Yar Khan drew clear the Khyber knife, and struck, and sheathed again.
"O man, thy will is done," quoth he; "a King this dog hath slain."

	Abdhur Rahman, the Durani Chief, to the North and the South is sold.
	The North and the South shall open their mouth to a Ghilzai flag unrolled,
	When the big guns speak to the Khyber peak, and his dog-Heratis fly:
	Ye have heard the song—How long? How long? Wolves of the Abazai!

That night before the watch was set, when all the streets were clear,
The Governor of Kabul spoke: "My King, hast thou no fear?
Thou knowest—thou hast heard,"—his speech died at his master's face.
And grimly said the Afghan King: "I rule the Afghan race.
My path is mine—see thou to thine—to-night upon thy bed
Think who there be in Kabul now that clamour for thy head."

That night when all the gates were shut to City and to throne,
Within a little garden-house the King lay down alone.
Before the sinking of the moon, which is the Night of Night,
Yar Khan came softly to the King to make his honour white.
The children of the town had mocked beneath his horse's hoofs,
The harlots of the town had hailed him "butcher!" from their roofs.

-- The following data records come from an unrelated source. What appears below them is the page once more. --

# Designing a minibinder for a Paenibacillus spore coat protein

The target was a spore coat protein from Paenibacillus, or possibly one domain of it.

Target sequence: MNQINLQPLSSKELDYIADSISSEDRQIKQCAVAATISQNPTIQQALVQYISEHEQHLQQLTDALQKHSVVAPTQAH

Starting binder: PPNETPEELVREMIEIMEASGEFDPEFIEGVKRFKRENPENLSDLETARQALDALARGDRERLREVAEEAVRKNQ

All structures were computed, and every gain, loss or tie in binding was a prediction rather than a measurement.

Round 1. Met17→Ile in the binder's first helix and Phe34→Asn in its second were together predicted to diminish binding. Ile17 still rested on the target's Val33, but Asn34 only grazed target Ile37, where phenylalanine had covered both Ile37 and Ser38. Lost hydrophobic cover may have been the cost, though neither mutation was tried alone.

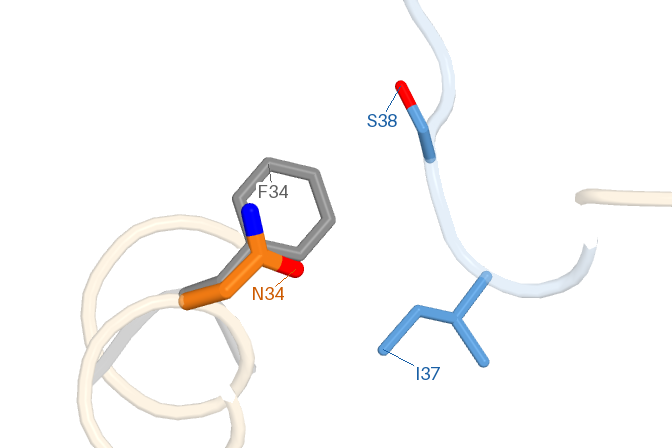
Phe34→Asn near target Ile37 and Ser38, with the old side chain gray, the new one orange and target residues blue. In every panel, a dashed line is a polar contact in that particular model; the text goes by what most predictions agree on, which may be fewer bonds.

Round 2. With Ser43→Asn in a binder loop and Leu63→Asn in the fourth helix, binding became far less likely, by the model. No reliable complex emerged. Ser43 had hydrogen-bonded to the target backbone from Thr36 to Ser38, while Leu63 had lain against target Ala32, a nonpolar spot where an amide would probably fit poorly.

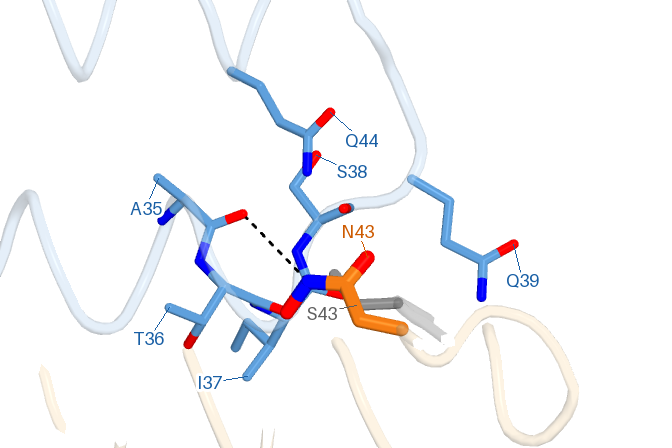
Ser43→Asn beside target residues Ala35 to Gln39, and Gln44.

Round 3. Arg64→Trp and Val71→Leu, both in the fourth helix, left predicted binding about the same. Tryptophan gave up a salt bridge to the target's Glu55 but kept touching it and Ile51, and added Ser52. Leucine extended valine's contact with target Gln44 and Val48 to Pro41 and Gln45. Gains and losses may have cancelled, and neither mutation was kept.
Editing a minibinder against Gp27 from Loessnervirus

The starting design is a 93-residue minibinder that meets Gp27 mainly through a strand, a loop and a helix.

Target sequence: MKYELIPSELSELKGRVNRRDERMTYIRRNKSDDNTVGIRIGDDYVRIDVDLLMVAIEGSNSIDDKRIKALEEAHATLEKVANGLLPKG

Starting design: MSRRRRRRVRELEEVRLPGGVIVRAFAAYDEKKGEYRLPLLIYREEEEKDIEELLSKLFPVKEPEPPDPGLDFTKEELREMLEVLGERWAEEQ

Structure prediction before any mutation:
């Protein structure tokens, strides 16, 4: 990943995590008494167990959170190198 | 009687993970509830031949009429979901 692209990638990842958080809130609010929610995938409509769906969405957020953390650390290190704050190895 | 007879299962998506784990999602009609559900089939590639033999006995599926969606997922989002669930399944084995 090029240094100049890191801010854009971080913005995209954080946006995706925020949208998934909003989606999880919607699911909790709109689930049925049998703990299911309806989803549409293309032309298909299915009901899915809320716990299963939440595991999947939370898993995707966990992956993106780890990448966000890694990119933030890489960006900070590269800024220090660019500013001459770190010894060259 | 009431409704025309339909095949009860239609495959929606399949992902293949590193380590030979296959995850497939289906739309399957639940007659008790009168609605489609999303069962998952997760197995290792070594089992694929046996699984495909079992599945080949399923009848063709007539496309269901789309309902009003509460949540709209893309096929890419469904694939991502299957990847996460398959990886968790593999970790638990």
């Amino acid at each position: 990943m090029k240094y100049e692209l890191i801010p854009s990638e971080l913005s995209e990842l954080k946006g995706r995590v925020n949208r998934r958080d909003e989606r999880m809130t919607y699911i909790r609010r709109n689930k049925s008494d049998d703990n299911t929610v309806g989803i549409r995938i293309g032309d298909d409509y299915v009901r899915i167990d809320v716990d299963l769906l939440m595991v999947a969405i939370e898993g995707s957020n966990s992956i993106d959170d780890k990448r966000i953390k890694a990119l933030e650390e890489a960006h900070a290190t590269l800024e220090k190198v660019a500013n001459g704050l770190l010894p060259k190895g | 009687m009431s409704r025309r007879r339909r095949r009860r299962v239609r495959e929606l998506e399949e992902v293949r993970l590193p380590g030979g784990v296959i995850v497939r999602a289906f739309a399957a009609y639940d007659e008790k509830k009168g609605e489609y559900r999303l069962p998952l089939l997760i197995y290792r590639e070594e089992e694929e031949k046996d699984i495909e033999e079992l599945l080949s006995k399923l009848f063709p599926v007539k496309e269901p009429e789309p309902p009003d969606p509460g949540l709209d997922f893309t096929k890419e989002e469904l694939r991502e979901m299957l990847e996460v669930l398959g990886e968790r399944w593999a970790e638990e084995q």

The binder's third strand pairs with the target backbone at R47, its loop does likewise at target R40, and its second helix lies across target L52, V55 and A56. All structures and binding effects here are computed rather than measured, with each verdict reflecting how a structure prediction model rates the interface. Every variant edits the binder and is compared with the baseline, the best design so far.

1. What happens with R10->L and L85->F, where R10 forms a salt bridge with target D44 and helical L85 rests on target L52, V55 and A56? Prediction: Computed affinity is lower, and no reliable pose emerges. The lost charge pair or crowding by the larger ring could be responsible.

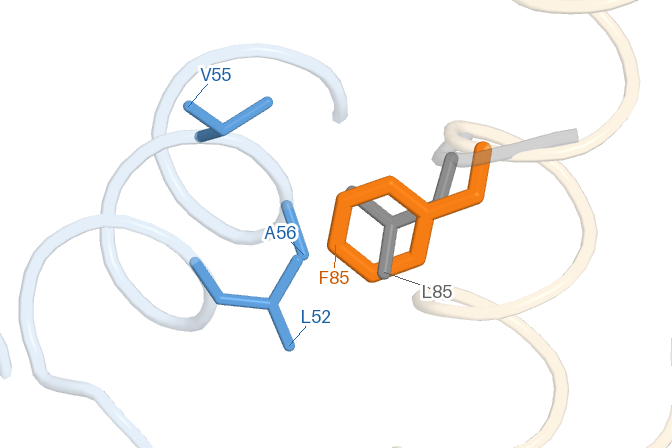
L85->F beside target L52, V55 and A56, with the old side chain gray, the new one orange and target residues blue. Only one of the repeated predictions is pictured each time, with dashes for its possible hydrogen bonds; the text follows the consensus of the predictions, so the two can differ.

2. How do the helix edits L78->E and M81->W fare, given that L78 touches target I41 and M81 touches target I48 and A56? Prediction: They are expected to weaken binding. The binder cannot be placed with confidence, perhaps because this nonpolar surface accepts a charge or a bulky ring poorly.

But as he groped against the wall, two hands upon him fell,
The King behind his shoulder spake: "Dead man, thou dost not well!
'Tis ill to jest with Kings by day and seek a boon by night;
And that thou bearest in thy hand is all too sharp to write.
But three days hence, if God be good, and if thy strength remain,
Thou shalt demand one boon of me and bless me in thy pain.
For I am merciful to all, and most of all to thee.
My butcher of the shambles, rest—no knife hast thou for me!"

	Abdhur Rahman, the Durani Chief, holds hard by the South and the North;
	But the Ghilzai knows, ere the melting snows, 
                                when the swollen banks break forth,
	When the red-coats crawl to the sungar wall, and his Usbeg lances fail:
	Ye have heard the song—How long? How long? Wolves of the Zukka Kheyl!

They stoned him in the rubbish-field when dawn was in the sky,
According to the written word, "See that he do not die."
They stoned him till the stones were piled above him on the plain,
And those the labouring limbs displaced they tumbled back again.
One watched beside the dreary mound that veiled the battered thing,
And him the King with laughter called the Herald of the King.

It was upon the second night, the night of Ramazan,
The watcher leaning earthward heard the message of Yar Khan.
From shattered breast through shrivelled lips broke forth the rattling breath,
"Creature of God, deliver me from agony of Death."

They sought the King among his girls, and risked their lives thereby:
"Protector of the Pitiful, give orders that he die!"

"Bid him endure until the day," a lagging answer came;
"The night is short, and he can pray and learn to bless my name."
Before the dawn three times he spoke, and on the day once more:
"Creature of God, deliver me, and bless the King therefor!"

They shot him at the morning prayer, to ease him of his pain,
And when he heard the matchlocks clink, he blessed the King again.

Which thing the singers made a song for all the world to sing,
So that the Outer Seas may know the mercy of the King.

	Abdhur Rahman, the Durani Chief, of him is the story told,
	He has opened his mouth to the North and the South, 
                               they have stuffed his mouth with gold.
	Ye know the truth of his tender ruth—and sweet his favours are:
	Ye have heard the song—How long? How long? — from Balkh to Kandahar.